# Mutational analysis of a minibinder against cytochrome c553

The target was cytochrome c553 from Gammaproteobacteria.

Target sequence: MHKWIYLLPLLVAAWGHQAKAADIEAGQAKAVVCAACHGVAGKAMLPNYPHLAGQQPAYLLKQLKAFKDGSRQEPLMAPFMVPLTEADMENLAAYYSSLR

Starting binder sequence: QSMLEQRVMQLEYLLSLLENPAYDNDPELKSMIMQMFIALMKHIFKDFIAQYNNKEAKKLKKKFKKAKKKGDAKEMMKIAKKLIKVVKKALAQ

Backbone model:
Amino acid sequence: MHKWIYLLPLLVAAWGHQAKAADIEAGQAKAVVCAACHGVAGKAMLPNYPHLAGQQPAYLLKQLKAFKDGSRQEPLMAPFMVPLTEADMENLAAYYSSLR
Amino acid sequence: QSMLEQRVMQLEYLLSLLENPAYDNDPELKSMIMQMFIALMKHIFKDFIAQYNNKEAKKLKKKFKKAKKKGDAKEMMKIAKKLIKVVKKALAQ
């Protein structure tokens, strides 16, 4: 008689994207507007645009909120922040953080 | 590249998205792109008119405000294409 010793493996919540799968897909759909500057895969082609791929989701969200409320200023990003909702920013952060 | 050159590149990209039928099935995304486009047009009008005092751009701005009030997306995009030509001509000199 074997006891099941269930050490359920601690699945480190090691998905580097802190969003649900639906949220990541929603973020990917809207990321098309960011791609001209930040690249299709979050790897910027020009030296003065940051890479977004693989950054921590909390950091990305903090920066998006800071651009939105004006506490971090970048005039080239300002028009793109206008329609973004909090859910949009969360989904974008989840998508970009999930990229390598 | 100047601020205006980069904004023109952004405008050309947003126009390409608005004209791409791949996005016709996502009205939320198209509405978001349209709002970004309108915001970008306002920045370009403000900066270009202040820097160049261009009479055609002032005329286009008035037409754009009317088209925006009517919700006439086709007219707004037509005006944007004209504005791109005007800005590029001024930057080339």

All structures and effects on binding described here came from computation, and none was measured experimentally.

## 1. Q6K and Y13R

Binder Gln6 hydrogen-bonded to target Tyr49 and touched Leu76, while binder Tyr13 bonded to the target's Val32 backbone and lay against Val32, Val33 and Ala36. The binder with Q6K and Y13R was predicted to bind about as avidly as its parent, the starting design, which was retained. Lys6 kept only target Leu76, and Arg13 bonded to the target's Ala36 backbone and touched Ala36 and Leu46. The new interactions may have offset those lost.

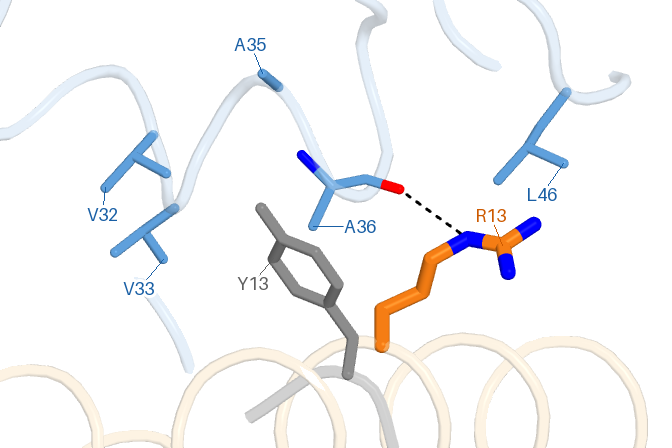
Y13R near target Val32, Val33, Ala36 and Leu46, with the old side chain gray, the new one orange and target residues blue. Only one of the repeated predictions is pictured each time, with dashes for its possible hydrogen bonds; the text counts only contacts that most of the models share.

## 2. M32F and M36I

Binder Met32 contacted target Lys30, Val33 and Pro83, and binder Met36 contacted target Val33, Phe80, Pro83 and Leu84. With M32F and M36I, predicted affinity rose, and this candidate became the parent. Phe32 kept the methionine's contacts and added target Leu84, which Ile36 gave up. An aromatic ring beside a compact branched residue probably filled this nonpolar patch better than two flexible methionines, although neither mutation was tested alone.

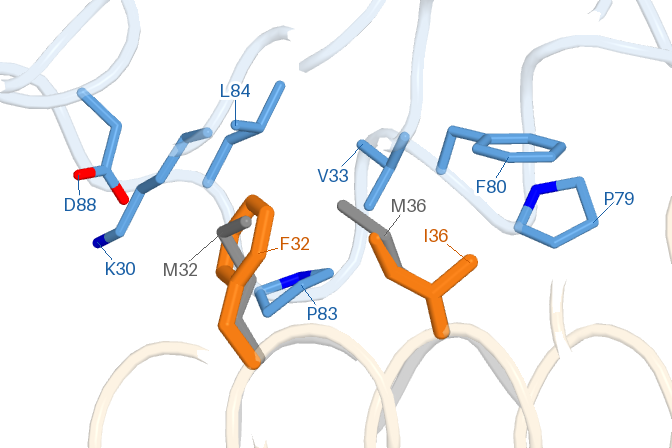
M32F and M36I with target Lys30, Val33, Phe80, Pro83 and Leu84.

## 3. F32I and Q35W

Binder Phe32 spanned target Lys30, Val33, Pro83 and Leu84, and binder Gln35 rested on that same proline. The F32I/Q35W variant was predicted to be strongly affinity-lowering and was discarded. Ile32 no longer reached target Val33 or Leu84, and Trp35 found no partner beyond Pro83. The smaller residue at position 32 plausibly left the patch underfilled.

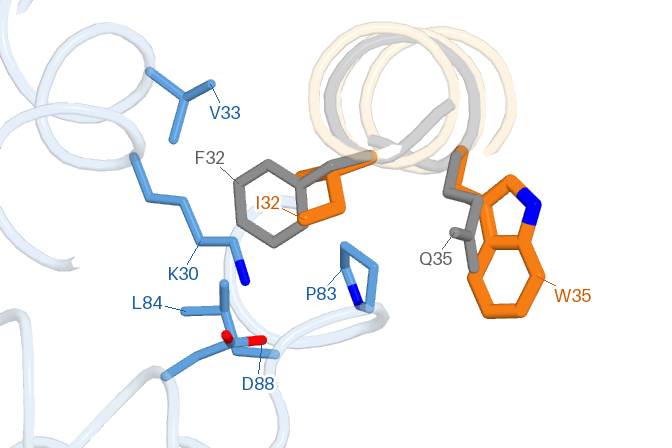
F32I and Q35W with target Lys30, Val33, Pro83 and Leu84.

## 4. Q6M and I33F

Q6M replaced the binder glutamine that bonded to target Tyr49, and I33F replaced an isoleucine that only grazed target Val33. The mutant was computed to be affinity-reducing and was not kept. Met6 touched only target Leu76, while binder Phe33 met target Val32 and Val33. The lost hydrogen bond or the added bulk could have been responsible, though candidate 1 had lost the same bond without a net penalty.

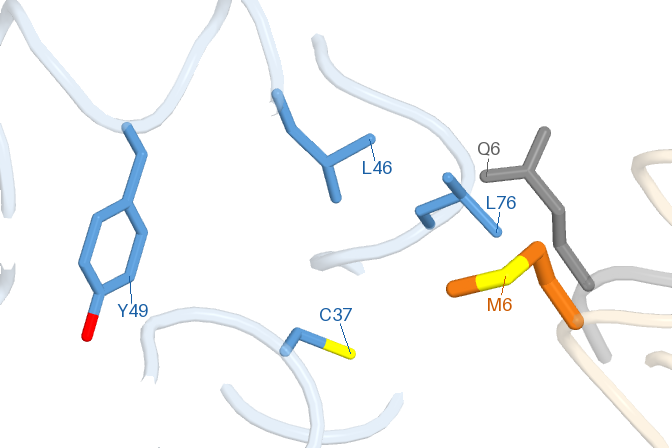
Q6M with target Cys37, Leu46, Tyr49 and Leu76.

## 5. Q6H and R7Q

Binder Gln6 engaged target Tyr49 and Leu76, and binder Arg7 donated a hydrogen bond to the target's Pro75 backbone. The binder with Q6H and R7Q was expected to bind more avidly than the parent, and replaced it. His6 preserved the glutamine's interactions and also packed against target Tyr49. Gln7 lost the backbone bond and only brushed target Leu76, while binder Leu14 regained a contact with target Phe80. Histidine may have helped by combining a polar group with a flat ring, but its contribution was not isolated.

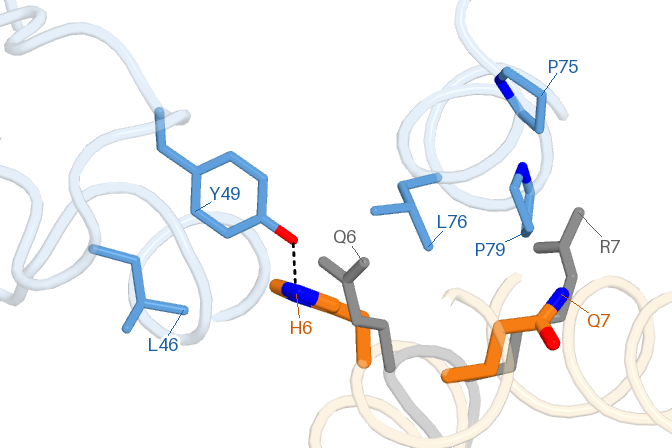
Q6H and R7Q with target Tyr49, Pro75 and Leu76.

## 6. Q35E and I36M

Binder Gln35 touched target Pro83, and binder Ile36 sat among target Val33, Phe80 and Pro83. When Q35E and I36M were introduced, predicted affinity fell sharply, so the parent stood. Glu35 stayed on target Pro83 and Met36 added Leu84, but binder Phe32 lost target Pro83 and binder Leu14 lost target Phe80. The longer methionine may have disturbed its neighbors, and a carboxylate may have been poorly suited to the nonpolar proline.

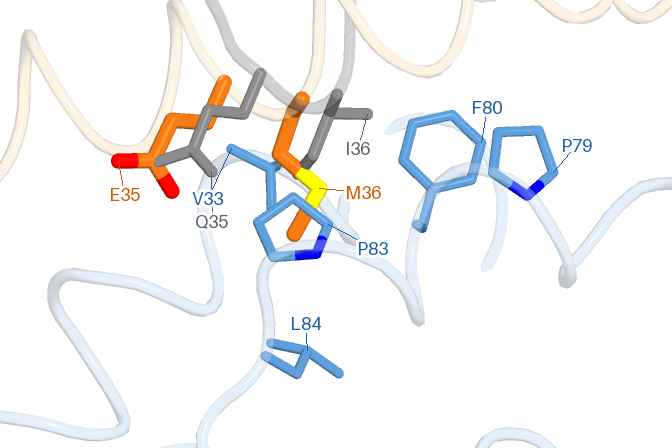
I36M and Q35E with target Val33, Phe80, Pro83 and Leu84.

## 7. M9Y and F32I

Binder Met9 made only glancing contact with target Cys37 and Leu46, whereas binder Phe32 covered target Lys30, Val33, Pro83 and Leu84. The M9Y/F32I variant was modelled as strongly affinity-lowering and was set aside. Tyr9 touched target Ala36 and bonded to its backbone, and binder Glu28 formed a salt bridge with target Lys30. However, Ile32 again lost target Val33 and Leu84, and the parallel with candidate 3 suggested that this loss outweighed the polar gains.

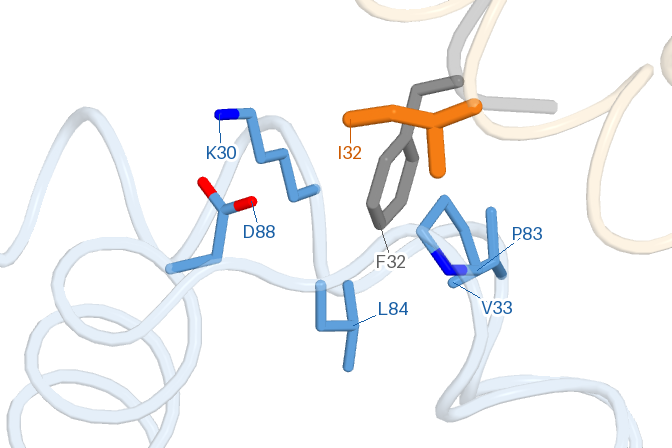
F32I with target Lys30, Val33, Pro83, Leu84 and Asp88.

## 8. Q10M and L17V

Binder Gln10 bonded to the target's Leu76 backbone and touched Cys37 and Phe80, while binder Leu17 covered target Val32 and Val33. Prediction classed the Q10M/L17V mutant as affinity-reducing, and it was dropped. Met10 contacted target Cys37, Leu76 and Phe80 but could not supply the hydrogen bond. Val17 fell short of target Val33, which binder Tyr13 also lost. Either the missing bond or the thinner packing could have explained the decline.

===

:: THE PROBLEM ::
Search the preceding listing for "acid" and extract every line where it is found.

:: RESULT ::
Amino acid sequence: MHKWIYLLPLLVAAWGHQAKAADIEAGQAKAVVCAACHGVAGKAMLPNYPHLAGQQPAYLLKQLKAFKDGSRQEPLMAPFMVPLTEADMENLAAYYSSLR
Amino acid sequence: QSMLEQRVMQLEYLLSLLENPAYDNDPELKSMIMQMFIALMKHIFKDFIAQYNNKEAKKLKKKFKKAKKKGDAKEMMKIAKKLIKVVKKALAQ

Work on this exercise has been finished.